Les propriétaires du terrain, qui ont intenté une action en justice, en référé, ont pu établir, en s’appuyant sur les registres de la Conservation foncière, que le terrain sur lequel les services du ministère de l’Intérieur avaient entrepris les travaux leur revenait en héritage.Le tribunal, se basant sur les preuves fournies par les propriétaires, a donc ordonné, en toute logique, l’arrêt immédiat des travaux et l’évacuation les lieux.

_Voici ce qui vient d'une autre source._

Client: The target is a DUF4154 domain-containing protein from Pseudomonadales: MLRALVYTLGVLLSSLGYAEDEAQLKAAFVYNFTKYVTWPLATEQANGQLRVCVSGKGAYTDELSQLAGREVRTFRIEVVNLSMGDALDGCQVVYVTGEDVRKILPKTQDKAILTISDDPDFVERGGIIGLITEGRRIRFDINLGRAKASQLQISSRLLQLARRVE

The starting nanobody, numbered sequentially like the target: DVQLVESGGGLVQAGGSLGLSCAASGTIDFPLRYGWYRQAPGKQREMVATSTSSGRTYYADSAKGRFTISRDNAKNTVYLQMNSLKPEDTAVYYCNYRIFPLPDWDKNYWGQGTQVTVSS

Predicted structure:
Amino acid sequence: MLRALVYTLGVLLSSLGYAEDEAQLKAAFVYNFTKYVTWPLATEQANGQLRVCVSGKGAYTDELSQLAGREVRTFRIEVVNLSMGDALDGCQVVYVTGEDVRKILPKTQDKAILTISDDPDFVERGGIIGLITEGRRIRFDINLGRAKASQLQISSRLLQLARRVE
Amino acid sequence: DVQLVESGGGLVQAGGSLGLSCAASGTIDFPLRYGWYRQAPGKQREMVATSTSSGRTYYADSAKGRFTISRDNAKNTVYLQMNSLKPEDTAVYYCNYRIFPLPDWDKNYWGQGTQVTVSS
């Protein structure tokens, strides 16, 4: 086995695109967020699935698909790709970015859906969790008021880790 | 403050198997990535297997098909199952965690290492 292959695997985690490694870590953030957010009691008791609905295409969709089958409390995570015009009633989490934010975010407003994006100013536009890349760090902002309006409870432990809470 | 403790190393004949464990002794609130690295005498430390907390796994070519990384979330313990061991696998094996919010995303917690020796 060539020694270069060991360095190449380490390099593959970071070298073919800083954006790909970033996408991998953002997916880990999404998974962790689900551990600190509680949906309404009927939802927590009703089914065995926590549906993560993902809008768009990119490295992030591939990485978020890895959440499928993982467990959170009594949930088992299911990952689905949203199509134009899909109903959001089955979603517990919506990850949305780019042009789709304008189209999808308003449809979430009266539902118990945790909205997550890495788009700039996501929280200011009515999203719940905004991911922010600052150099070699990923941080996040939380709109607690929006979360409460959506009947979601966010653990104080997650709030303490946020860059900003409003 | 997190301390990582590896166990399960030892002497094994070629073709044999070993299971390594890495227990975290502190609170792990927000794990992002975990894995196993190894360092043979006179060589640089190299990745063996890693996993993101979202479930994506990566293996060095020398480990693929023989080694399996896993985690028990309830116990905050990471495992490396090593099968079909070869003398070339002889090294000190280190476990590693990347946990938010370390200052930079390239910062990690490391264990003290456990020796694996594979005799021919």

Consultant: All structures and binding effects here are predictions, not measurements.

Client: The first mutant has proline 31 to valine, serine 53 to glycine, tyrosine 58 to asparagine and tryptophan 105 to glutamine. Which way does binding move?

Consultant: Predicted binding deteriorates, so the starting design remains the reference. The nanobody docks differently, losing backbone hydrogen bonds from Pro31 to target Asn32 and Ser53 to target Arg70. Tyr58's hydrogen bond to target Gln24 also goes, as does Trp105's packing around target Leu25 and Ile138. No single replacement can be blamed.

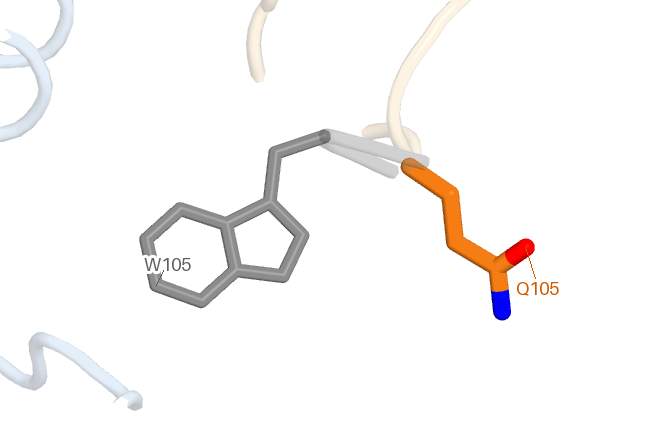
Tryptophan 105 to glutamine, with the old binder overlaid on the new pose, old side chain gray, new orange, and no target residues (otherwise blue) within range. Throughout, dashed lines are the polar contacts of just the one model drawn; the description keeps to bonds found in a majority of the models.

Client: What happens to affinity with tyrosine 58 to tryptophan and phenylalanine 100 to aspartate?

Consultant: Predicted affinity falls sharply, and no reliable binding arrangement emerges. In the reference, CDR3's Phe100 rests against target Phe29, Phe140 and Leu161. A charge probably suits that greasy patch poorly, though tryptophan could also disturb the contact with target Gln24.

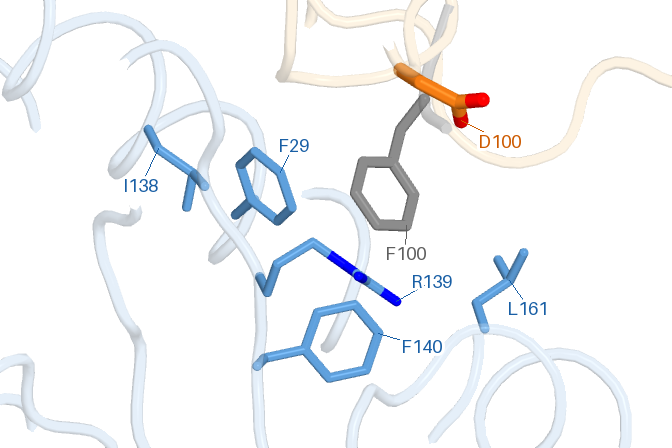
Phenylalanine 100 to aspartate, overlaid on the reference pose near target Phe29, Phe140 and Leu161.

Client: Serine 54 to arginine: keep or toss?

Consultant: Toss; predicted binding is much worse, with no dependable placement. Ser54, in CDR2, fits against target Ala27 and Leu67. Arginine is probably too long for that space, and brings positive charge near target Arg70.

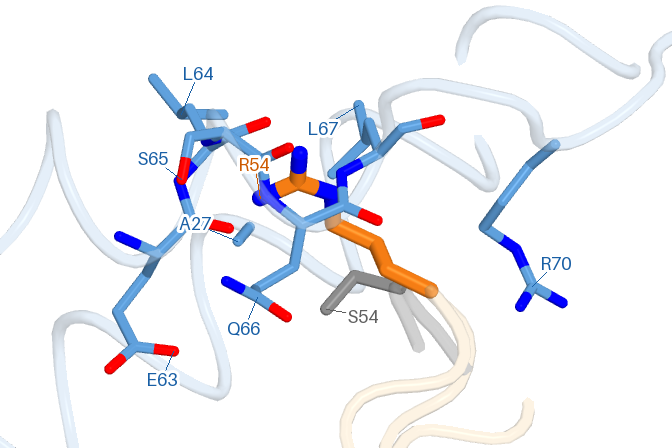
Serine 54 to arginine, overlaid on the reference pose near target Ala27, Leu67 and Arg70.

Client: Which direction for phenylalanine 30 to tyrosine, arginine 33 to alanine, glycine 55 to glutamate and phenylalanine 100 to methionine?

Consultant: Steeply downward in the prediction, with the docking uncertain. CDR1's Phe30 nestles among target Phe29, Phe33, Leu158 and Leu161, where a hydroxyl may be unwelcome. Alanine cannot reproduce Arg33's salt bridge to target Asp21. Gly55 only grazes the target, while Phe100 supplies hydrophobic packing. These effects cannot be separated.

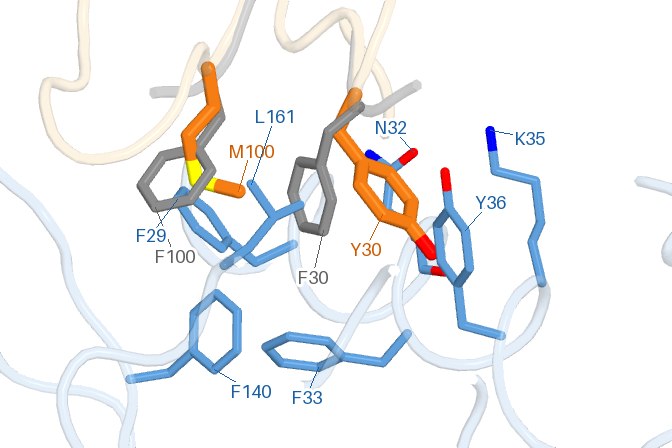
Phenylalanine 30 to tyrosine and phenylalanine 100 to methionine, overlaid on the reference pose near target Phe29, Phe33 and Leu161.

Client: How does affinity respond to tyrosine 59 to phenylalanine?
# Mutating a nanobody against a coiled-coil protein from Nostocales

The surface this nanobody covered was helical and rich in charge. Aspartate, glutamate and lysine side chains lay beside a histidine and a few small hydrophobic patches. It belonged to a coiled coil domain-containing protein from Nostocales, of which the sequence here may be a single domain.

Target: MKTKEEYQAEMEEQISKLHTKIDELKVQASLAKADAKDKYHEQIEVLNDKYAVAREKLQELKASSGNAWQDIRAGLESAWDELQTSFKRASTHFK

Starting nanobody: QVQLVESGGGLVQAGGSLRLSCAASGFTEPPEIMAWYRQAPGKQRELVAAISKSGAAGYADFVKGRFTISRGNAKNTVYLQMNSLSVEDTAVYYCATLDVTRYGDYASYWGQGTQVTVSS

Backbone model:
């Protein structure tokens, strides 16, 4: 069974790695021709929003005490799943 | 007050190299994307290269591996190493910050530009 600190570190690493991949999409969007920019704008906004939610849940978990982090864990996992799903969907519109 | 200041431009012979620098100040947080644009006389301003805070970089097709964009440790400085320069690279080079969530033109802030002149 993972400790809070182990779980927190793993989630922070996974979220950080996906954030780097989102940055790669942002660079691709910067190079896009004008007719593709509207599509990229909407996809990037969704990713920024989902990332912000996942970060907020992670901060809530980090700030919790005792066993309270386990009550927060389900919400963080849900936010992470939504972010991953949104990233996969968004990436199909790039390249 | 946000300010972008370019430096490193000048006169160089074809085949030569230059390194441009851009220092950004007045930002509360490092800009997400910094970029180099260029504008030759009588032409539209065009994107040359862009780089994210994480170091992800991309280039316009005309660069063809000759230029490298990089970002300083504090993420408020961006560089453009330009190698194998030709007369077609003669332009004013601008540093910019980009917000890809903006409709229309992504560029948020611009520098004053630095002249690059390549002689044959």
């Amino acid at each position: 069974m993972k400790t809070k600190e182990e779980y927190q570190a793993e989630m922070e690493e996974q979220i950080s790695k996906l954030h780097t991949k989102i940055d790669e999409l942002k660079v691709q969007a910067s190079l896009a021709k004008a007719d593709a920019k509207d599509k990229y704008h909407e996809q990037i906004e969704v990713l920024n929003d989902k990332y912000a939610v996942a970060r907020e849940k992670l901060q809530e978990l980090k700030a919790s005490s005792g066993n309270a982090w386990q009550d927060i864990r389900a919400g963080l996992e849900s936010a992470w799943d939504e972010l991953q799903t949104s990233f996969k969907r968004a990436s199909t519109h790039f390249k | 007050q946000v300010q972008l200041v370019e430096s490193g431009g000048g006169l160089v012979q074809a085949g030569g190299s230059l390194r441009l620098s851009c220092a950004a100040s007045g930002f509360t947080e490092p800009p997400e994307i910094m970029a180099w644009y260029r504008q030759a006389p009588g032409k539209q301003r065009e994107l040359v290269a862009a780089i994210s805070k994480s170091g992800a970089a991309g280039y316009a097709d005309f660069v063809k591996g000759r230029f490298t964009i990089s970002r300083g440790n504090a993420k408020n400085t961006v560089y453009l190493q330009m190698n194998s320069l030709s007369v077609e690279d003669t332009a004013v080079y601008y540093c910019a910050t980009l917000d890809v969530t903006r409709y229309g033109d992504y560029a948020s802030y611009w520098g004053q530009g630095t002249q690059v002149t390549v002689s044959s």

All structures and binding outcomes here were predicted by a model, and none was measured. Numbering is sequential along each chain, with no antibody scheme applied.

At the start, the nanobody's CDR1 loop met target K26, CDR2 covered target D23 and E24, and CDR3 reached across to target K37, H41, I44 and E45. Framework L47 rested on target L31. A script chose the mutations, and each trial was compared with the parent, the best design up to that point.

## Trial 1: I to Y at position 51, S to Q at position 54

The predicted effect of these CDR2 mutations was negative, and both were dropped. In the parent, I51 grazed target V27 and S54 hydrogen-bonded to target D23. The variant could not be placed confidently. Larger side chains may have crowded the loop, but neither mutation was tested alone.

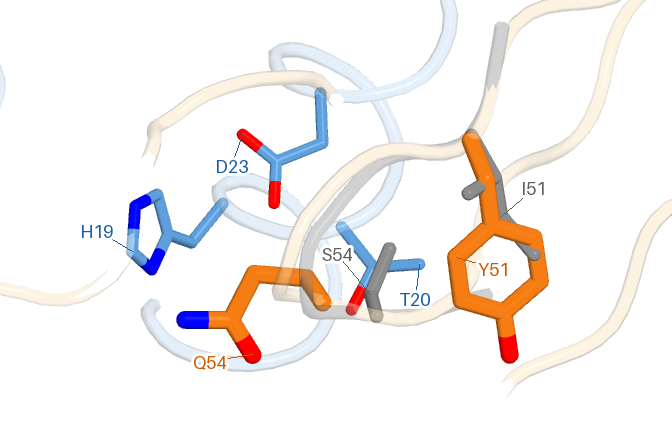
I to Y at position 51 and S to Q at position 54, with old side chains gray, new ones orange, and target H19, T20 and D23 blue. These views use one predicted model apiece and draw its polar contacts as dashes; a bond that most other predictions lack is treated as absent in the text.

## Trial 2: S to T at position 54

Dans les détails, cette affaire, qui a défrayé la chronique locale, remonte à début 2013. Elle comporte également, outre sa dimension judiciaire, plusieurs infractions au code de l’urbanisme. Ainsi, une commission technique s’est réunie pour choisir le site des deux constructions, soit celui du siège du pachalik et celui des logements de fonction, suite à une ordonnance du gouverneur de la province. Le chantier a été ouvert sur la base d’un PV dressé par cette commission dans laquelle siège, entre autres, la délégation provinciale du ministère de l’Habitat et de la politique de la ville à Taza. Ce qui a d'ailleurs poussé, rapporte le journal, les propriétaires à accuser cette délégation de «couvrir cette opération d’appropriation illégale de biens d’autrui» par les services du ministère de l’Intérieur. Et ce, sachant que le terrain en question avait fait l’objet d’une demande de titrisation publiée au Bulletin officiel en 1995.
Les services du ministère de l’Intérieur n’ont pas non plus pris la peine de consulter les registres de la Conservation foncière pour s’assurer que le terrain en question serait libéré. Plus que cela, ils se sont basés sur des plans de relevés topographiques non authentifiés par les services concernés au sein de la commune.De même, les plans de construction n'ont pas non plus été authentifiés par la commission chargée des grands projets. D’autant que, poursuit le journal, ce projet de construction ne respecte pas les lois de l’urbanisme, le dossier le concernant ne comportant aucune fiche technique dûment cachetée par une commission de veille chargée du contrôle de l’urbanisme.